══ STUDY MATERIAL

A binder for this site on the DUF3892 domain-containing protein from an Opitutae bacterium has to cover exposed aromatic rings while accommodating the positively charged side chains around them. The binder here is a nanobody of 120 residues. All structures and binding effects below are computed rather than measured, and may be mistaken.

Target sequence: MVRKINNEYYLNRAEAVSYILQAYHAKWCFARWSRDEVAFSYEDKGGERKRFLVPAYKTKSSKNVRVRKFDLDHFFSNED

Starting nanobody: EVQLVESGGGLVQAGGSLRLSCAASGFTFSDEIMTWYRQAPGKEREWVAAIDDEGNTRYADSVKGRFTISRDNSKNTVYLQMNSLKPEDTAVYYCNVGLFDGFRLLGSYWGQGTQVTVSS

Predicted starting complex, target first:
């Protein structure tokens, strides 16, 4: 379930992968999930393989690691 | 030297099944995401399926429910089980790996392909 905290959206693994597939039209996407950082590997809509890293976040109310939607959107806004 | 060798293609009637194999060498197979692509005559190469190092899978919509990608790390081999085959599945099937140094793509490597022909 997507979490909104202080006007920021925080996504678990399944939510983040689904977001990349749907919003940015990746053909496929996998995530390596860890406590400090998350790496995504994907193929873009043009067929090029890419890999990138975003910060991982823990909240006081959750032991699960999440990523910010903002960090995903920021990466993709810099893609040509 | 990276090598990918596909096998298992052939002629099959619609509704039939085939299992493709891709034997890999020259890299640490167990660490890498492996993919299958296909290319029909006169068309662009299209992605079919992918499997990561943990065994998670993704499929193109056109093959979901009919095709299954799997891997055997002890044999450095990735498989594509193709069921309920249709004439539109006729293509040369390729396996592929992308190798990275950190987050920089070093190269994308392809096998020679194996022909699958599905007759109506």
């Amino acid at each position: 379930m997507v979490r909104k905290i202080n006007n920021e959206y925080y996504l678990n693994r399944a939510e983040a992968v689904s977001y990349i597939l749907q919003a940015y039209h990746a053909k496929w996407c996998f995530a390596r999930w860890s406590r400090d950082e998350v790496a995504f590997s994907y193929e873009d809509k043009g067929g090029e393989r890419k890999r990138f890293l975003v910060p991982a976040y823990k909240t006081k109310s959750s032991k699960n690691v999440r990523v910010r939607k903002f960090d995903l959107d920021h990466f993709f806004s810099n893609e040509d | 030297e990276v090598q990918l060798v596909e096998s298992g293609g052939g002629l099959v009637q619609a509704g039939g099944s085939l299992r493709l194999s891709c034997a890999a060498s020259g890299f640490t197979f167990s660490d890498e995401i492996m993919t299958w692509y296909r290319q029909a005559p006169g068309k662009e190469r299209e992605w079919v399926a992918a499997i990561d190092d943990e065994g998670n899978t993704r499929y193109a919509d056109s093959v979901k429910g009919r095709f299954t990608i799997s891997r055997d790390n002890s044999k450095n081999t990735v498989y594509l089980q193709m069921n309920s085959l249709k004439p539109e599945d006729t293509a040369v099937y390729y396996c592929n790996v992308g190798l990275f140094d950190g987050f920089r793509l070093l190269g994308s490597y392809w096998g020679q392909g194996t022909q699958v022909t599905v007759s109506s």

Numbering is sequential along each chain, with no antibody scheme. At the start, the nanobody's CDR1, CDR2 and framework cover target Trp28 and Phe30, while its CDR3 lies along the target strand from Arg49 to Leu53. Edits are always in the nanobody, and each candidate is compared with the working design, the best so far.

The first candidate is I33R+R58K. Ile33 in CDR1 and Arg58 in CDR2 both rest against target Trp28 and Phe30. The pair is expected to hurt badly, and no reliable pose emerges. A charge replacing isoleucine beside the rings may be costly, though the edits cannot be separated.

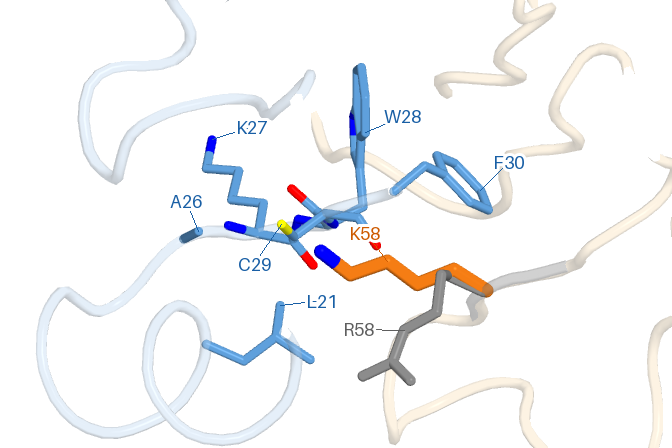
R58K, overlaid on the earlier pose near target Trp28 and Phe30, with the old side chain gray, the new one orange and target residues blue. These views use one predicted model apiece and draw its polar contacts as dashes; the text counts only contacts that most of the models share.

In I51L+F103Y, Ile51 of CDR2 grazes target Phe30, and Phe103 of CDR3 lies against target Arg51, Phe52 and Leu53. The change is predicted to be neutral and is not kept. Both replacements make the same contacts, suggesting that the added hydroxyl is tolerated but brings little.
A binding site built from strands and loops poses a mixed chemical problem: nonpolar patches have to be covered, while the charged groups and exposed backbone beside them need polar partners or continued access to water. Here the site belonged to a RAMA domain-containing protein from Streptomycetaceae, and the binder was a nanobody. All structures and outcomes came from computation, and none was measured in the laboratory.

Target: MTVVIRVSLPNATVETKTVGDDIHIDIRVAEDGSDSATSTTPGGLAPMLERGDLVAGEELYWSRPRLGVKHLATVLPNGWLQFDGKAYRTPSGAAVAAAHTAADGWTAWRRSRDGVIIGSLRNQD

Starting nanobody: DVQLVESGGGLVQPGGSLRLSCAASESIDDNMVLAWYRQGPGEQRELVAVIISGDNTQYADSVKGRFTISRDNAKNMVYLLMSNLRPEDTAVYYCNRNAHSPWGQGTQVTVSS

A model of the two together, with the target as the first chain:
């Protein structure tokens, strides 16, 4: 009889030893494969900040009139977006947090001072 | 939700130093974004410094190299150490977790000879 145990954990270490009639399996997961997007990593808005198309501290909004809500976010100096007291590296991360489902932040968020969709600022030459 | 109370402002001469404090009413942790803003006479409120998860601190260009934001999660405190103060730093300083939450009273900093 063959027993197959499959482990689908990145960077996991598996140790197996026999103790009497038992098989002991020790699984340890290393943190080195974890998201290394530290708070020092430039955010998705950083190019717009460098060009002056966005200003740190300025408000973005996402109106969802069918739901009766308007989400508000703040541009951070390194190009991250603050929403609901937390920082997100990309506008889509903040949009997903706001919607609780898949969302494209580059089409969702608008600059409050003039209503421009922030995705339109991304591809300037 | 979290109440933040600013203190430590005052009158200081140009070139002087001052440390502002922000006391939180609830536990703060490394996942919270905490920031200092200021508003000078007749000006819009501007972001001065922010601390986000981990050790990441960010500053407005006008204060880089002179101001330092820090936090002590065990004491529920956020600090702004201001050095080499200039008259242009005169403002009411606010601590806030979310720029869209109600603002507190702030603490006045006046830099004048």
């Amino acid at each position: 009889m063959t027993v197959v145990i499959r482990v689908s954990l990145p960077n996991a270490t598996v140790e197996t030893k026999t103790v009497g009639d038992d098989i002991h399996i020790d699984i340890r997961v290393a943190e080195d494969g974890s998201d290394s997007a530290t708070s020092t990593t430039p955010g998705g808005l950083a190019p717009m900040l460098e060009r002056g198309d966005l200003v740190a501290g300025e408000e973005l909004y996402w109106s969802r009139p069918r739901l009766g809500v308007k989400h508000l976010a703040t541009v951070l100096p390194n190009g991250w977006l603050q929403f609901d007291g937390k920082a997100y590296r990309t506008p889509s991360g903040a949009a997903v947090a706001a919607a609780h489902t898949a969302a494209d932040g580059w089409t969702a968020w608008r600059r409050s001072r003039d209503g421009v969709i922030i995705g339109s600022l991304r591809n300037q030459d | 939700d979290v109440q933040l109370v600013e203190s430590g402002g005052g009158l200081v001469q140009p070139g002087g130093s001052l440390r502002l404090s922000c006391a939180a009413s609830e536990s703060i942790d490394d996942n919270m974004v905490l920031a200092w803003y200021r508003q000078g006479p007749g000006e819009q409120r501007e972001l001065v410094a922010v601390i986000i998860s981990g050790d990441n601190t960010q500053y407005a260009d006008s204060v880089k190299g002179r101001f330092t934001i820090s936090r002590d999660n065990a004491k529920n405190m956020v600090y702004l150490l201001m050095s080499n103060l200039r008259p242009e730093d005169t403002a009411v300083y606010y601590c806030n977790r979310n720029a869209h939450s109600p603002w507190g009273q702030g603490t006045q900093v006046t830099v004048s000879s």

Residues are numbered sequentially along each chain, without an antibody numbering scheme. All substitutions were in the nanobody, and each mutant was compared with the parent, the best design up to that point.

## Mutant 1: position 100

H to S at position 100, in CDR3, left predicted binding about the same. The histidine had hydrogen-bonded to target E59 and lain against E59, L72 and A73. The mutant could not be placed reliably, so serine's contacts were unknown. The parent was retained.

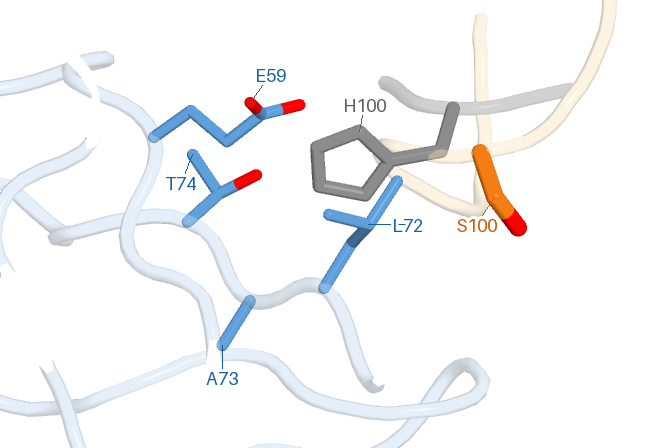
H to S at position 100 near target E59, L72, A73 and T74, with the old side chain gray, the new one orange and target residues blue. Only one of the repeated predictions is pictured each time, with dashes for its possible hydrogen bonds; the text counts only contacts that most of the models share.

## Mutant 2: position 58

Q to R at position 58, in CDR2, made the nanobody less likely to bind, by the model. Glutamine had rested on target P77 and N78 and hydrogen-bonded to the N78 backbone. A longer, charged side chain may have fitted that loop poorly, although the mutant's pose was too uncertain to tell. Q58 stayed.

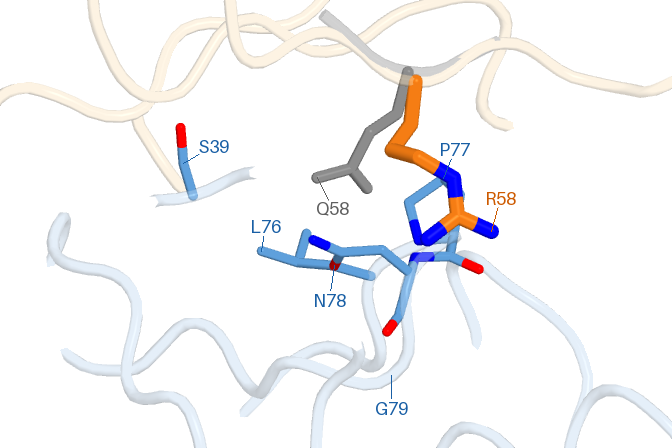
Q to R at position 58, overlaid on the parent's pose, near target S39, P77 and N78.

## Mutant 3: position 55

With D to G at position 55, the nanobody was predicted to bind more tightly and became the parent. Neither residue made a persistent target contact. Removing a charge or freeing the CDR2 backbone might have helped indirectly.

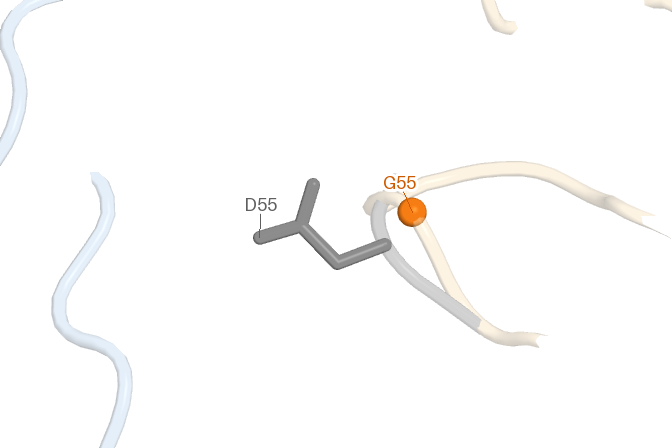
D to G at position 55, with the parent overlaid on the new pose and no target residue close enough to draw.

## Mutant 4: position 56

════

## TO DO
Return each line among the entries that holds the word "contacts".

## YOUR SOLUTION
R58K, overlaid on the earlier pose near target Trp28 and Phe30, with the old side chain gray, the new one orange and target residues blue. These views use one predicted model apiece and draw its polar contacts as dashes; the text counts only contacts that most of the models share.
In I51L+F103Y, Ile51 of CDR2 grazes target Phe30, and Phe103 of CDR3 lies against target Arg51, Phe52 and Leu53. The change is predicted to be neutral and is not kept. Both replacements make the same contacts, suggesting that the added hydroxyl is tolerated but brings little.
H to S at position 100, in CDR3, left predicted binding about the same. The histidine had hydrogen-bonded to target E59 and lain against E59, L72 and A73. The mutant could not be placed reliably, so serine's contacts were unknown. The parent was retained.
H to S at position 100 near target E59, L72, A73 and T74, with the old side chain gray, the new one orange and target residues blue. Only one of the repeated predictions is pictured each time, with dashes for its possible hydrogen bonds; the text counts only contacts that most of the models share.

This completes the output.